'''
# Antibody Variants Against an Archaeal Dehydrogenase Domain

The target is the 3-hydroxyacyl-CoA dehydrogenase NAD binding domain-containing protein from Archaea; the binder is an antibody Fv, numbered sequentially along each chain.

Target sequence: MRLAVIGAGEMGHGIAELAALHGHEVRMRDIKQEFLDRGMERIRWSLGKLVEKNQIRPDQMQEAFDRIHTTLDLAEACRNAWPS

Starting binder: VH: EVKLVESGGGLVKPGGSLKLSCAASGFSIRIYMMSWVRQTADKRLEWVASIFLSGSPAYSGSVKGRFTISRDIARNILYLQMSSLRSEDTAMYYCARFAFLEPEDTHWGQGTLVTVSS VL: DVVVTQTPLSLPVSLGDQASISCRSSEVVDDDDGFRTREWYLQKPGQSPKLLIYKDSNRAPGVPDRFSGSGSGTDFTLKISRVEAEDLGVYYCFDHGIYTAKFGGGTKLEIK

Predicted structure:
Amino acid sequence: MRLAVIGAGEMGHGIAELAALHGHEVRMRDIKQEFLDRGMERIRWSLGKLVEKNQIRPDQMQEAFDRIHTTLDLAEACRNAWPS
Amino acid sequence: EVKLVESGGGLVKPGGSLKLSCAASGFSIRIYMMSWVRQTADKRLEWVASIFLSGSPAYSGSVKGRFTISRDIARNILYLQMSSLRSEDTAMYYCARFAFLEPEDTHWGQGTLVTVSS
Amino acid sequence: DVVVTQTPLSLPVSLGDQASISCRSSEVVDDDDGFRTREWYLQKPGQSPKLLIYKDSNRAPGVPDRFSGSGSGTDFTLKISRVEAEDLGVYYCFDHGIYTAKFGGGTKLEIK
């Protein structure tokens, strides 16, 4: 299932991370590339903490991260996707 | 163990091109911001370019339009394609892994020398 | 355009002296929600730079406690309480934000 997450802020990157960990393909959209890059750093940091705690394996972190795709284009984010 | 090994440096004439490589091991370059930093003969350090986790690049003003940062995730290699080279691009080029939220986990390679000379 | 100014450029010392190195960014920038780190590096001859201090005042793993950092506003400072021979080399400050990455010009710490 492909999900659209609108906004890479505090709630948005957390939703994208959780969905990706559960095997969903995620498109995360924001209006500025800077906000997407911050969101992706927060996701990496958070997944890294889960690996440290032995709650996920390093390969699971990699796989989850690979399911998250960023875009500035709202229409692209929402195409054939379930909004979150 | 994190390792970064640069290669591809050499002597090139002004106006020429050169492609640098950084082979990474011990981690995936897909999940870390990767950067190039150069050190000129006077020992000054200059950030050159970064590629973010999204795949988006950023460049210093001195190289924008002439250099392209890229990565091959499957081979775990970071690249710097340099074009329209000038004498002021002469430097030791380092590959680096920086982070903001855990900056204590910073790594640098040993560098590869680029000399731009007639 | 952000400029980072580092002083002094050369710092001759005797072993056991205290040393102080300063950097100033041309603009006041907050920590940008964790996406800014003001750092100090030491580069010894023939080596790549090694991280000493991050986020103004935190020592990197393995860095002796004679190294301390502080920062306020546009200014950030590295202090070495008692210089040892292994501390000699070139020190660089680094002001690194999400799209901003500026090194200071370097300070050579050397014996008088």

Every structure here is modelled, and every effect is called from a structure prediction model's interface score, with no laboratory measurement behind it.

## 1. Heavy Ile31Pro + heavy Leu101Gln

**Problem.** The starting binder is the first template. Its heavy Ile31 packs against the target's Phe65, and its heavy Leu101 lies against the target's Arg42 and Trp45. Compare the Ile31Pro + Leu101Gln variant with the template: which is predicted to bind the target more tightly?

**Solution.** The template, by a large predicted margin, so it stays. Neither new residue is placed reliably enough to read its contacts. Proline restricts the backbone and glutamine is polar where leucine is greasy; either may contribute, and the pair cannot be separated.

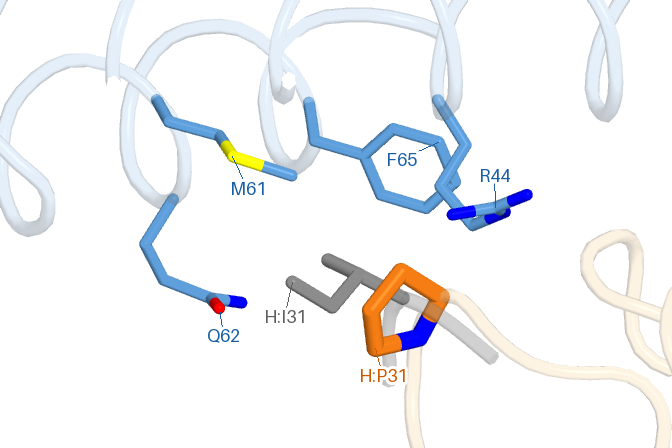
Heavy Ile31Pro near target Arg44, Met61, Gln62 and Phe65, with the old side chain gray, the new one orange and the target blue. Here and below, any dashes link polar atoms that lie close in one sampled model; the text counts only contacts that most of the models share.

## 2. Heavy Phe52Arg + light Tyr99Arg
'''
> **WHAT THE EXERCISE ASKS**
Only the lines from the one containing "Heavy Ile31Pro near" through the final line of the data belong in the answer, repeated exactly.

> **ANSWER SPACE**
Heavy Ile31Pro near target Arg44, Met61, Gln62 and Phe65, with the old side chain gray, the new one orange and the target blue. Here and below, any dashes link polar atoms that lie close in one sampled model; the text counts only contacts that most of the models share.

## 2. Heavy Phe52Arg + light Tyr99Arg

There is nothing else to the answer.